→ Problem requirements
Start to finish, print the data below exactly, without the images.
(Material for this task begins)
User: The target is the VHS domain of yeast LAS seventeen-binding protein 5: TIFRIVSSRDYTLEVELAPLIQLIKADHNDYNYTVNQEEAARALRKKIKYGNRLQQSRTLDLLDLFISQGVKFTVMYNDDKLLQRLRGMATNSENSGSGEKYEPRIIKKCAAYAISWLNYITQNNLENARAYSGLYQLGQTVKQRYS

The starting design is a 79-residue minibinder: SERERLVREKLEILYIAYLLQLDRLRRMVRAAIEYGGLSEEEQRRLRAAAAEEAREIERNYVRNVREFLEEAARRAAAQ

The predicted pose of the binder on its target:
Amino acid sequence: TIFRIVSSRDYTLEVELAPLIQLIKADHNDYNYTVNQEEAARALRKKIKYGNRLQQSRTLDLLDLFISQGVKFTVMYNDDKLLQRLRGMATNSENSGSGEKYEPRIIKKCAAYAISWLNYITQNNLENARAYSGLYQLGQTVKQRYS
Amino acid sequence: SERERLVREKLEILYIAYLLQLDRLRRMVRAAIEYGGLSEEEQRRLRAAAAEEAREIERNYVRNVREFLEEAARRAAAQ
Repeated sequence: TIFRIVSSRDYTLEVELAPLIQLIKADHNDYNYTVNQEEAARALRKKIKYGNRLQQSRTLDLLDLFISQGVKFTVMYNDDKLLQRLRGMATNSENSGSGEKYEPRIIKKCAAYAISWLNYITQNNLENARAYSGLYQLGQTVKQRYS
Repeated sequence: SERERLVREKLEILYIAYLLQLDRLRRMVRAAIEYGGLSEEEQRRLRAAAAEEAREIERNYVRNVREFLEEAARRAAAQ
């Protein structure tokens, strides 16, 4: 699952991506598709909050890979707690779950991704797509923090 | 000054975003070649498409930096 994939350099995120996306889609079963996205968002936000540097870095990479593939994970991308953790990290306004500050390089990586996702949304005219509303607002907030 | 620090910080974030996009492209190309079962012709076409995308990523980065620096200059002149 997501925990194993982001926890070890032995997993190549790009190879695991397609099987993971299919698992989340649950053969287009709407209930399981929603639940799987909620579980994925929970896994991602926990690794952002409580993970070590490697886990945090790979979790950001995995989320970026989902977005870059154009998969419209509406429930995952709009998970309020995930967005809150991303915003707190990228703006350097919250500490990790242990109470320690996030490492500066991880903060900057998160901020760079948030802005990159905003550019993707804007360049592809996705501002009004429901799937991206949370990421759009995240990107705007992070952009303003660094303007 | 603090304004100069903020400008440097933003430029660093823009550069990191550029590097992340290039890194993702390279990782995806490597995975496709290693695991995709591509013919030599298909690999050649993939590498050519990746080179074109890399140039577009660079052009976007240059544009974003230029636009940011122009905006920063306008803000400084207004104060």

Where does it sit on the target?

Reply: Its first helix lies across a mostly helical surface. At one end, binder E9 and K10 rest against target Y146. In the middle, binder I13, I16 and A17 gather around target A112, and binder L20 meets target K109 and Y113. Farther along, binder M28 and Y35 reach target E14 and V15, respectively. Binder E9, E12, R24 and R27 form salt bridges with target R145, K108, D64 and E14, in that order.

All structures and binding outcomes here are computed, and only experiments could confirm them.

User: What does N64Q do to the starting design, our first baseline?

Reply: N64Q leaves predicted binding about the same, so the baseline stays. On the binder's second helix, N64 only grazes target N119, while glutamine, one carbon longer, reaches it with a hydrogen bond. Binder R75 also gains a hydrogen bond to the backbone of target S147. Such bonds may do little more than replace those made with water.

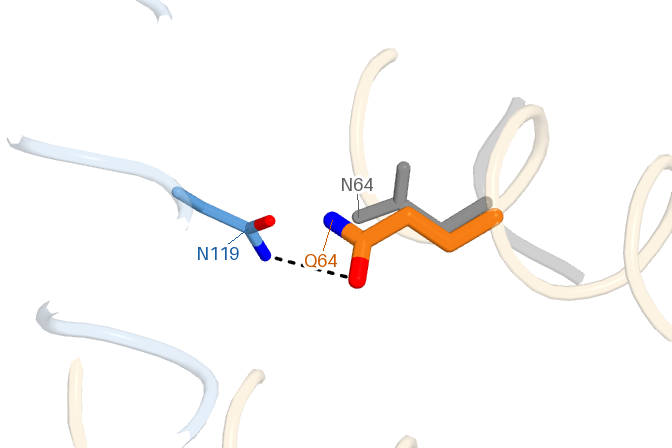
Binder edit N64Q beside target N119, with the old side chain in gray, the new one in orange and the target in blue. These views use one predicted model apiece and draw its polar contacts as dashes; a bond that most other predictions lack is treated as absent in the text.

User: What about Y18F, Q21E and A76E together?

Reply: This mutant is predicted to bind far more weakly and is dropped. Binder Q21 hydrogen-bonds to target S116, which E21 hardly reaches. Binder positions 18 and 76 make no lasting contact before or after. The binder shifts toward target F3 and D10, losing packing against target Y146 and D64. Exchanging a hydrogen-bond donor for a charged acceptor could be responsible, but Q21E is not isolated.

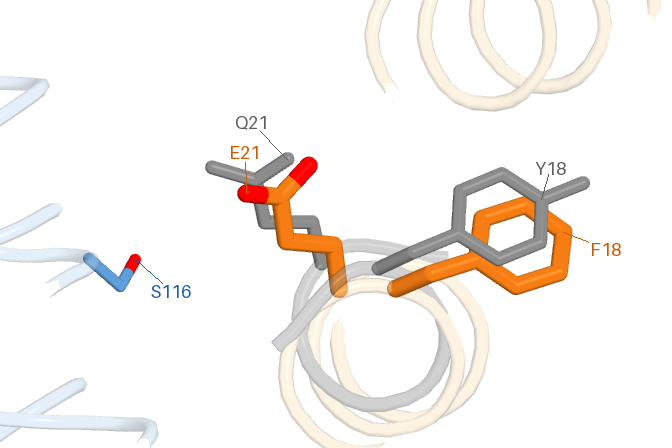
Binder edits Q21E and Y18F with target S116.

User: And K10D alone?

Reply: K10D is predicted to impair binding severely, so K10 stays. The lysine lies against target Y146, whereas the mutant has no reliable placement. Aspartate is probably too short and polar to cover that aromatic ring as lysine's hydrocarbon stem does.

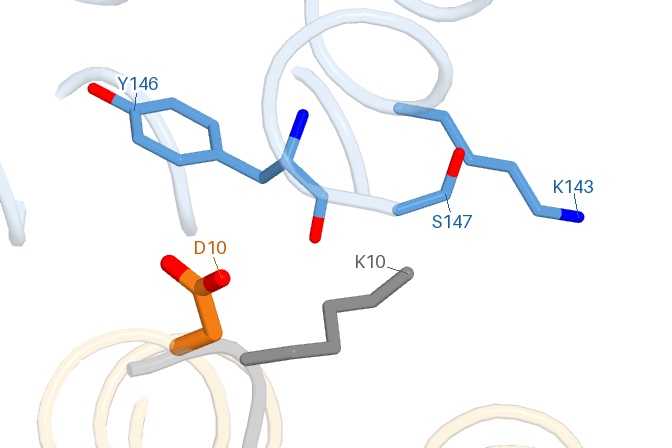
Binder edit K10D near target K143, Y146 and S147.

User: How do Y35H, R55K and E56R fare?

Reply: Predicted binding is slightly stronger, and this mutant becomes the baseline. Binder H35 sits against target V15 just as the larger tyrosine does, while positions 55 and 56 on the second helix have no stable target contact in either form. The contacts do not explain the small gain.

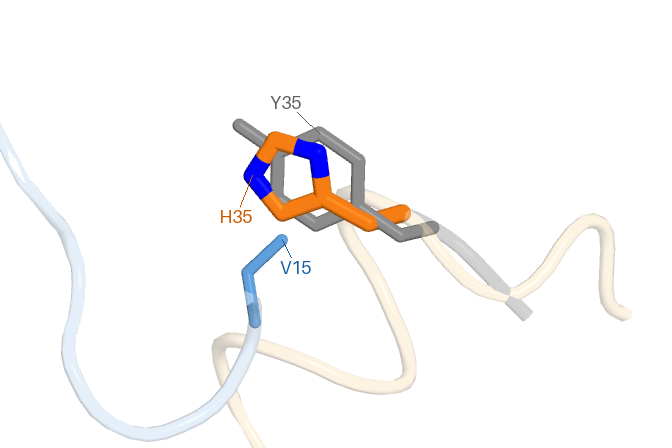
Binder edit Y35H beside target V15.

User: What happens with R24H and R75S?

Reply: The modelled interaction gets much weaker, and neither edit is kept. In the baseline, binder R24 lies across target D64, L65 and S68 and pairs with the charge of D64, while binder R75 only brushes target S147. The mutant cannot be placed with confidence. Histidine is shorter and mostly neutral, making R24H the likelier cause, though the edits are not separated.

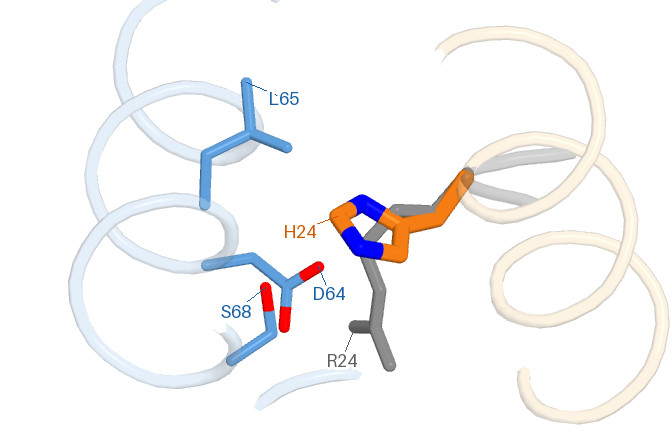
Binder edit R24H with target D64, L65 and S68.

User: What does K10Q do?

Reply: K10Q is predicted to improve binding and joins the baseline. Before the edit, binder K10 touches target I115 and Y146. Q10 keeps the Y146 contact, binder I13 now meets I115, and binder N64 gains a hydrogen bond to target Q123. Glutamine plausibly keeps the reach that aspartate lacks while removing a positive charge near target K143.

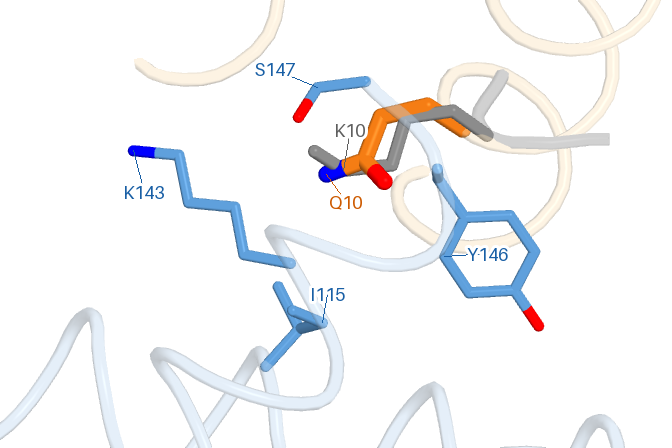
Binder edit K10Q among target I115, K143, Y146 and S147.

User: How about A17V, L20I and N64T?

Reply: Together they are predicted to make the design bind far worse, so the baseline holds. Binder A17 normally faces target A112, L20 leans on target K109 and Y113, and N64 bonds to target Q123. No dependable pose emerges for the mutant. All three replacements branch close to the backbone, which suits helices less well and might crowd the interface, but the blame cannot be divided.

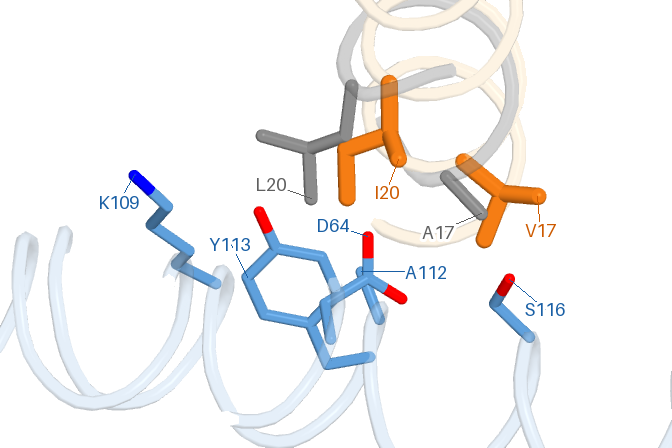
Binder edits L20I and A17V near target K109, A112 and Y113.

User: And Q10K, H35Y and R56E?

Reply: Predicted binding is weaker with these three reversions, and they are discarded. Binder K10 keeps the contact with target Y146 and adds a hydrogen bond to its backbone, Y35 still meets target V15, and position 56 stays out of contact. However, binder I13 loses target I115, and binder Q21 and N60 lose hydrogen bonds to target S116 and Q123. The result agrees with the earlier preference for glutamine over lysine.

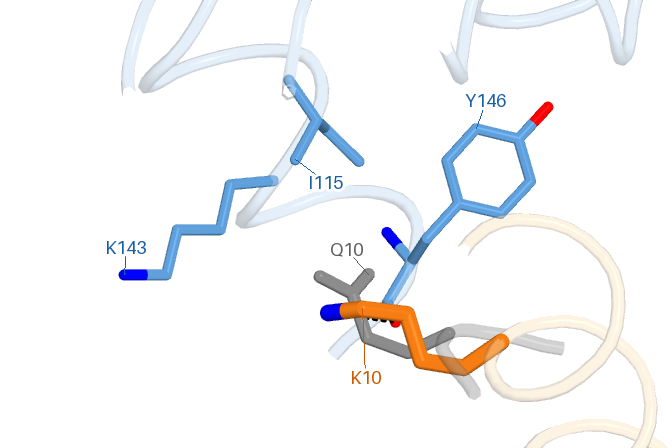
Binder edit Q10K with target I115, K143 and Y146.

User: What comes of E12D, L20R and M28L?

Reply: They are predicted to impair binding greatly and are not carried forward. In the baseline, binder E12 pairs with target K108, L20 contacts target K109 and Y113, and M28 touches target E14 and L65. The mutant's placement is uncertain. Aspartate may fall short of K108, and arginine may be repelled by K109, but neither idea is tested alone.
(Material for this task ends)
→ Your response
User: The target is the VHS domain of yeast LAS seventeen-binding protein 5: TIFRIVSSRDYTLEVELAPLIQLIKADHNDYNYTVNQEEAARALRKKIKYGNRLQQSRTLDLLDLFISQGVKFTVMYNDDKLLQRLRGMATNSENSGSGEKYEPRIIKKCAAYAISWLNYITQNNLENARAYSGLYQLGQTVKQRYS

The starting design is a 79-residue minibinder: SERERLVREKLEILYIAYLLQLDRLRRMVRAAIEYGGLSEEEQRRLRAAAAEEAREIERNYVRNVREFLEEAARRAAAQ

The predicted pose of the binder on its target:
Amino acid sequence: TIFRIVSSRDYTLEVELAPLIQLIKADHNDYNYTVNQEEAARALRKKIKYGNRLQQSRTLDLLDLFISQGVKFTVMYNDDKLLQRLRGMATNSENSGSGEKYEPRIIKKCAAYAISWLNYITQNNLENARAYSGLYQLGQTVKQRYS
Amino acid sequence: SERERLVREKLEILYIAYLLQLDRLRRMVRAAIEYGGLSEEEQRRLRAAAAEEAREIERNYVRNVREFLEEAARRAAAQ
Repeated sequence: TIFRIVSSRDYTLEVELAPLIQLIKADHNDYNYTVNQEEAARALRKKIKYGNRLQQSRTLDLLDLFISQGVKFTVMYNDDKLLQRLRGMATNSENSGSGEKYEPRIIKKCAAYAISWLNYITQNNLENARAYSGLYQLGQTVKQRYS
Repeated sequence: SERERLVREKLEILYIAYLLQLDRLRRMVRAAIEYGGLSEEEQRRLRAAAAEEAREIERNYVRNVREFLEEAARRAAAQ
């Protein structure tokens, strides 16, 4: 699952991506598709909050890979707690779950991704797509923090 | 000054975003070649498409930096 994939350099995120996306889609079963996205968002936000540097870095990479593939994970991308953790990290306004500050390089990586996702949304005219509303607002907030 | 620090910080974030996009492209190309079962012709076409995308990523980065620096200059002149 997501925990194993982001926890070890032995997993190549790009190879695991397609099987993971299919698992989340649950053969287009709407209930399981929603639940799987909620579980994925929970896994991602926990690794952002409580993970070590490697886990945090790979979790950001995995989320970026989902977005870059154009998969419209509406429930995952709009998970309020995930967005809150991303915003707190990228703006350097919250500490990790242990109470320690996030490492500066991880903060900057998160901020760079948030802005990159905003550019993707804007360049592809996705501002009004429901799937991206949370990421759009995240990107705007992070952009303003660094303007 | 603090304004100069903020400008440097933003430029660093823009550069990191550029590097992340290039890194993702390279990782995806490597995975496709290693695991995709591509013919030599298909690999050649993939590498050519990746080179074109890399140039577009660079052009976007240059544009974003230029636009940011122009905006920063306008803000400084207004104060």

Where does it sit on the target?

Reply: Its first helix lies across a mostly helical surface. At one end, binder E9 and K10 rest against target Y146. In the middle, binder I13, I16 and A17 gather around target A112, and binder L20 meets target K109 and Y113. Farther along, binder M28 and Y35 reach target E14 and V15, respectively. Binder E9, E12, R24 and R27 form salt bridges with target R145, K108, D64 and E14, in that order.

All structures and binding outcomes here are computed, and only experiments could confirm them.

User: What does N64Q do to the starting design, our first baseline?

Reply: N64Q leaves predicted binding about the same, so the baseline stays. On the binder's second helix, N64 only grazes target N119, while glutamine, one carbon longer, reaches it with a hydrogen bond. Binder R75 also gains a hydrogen bond to the backbone of target S147. Such bonds may do little more than replace those made with water.

Binder edit N64Q beside target N119, with the old side chain in gray, the new one in orange and the target in blue. These views use one predicted model apiece and draw its polar contacts as dashes; a bond that most other predictions lack is treated as absent in the text.

User: What about Y18F, Q21E and A76E together?

Reply: This mutant is predicted to bind far more weakly and is dropped. Binder Q21 hydrogen-bonds to target S116, which E21 hardly reaches. Binder positions 18 and 76 make no lasting contact before or after. The binder shifts toward target F3 and D10, losing packing against target Y146 and D64. Exchanging a hydrogen-bond donor for a charged acceptor could be responsible, but Q21E is not isolated.

Binder edits Q21E and Y18F with target S116.

User: And K10D alone?

Reply: K10D is predicted to impair binding severely, so K10 stays. The lysine lies against target Y146, whereas the mutant has no reliable placement. Aspartate is probably too short and polar to cover that aromatic ring as lysine's hydrocarbon stem does.

Binder edit K10D near target K143, Y146 and S147.

User: How do Y35H, R55K and E56R fare?

Reply: Predicted binding is slightly stronger, and this mutant becomes the baseline. Binder H35 sits against target V15 just as the larger tyrosine does, while positions 55 and 56 on the second helix have no stable target contact in either form. The contacts do not explain the small gain.

Binder edit Y35H beside target V15.

User: What happens with R24H and R75S?

Reply: The modelled interaction gets much weaker, and neither edit is kept. In the baseline, binder R24 lies across target D64, L65 and S68 and pairs with the charge of D64, while binder R75 only brushes target S147. The mutant cannot be placed with confidence. Histidine is shorter and mostly neutral, making R24H the likelier cause, though the edits are not separated.

Binder edit R24H with target D64, L65 and S68.

User: What does K10Q do?

Reply: K10Q is predicted to improve binding and joins the baseline. Before the edit, binder K10 touches target I115 and Y146. Q10 keeps the Y146 contact, binder I13 now meets I115, and binder N64 gains a hydrogen bond to target Q123. Glutamine plausibly keeps the reach that aspartate lacks while removing a positive charge near target K143.

Binder edit K10Q among target I115, K143, Y146 and S147.

User: How about A17V, L20I and N64T?

Reply: Together they are predicted to make the design bind far worse, so the baseline holds. Binder A17 normally faces target A112, L20 leans on target K109 and Y113, and N64 bonds to target Q123. No dependable pose emerges for the mutant. All three replacements branch close to the backbone, which suits helices less well and might crowd the interface, but the blame cannot be divided.

Binder edits L20I and A17V near target K109, A112 and Y113.

User: And Q10K, H35Y and R56E?

Reply: Predicted binding is weaker with these three reversions, and they are discarded. Binder K10 keeps the contact with target Y146 and adds a hydrogen bond to its backbone, Y35 still meets target V15, and position 56 stays out of contact. However, binder I13 loses target I115, and binder Q21 and N60 lose hydrogen bonds to target S116 and Q123. The result agrees with the earlier preference for glutamine over lysine.

Binder edit Q10K with target I115, K143 and Y146.

User: What comes of E12D, L20R and M28L?

Reply: They are predicted to impair binding greatly and are not carried forward. In the baseline, binder E12 pairs with target K108, L20 contacts target K109 and Y113, and M28 touches target E14 and L65. The mutant's placement is uncertain. Aspartate may fall short of K108, and arginine may be repelled by K109, but neither idea is tested alone.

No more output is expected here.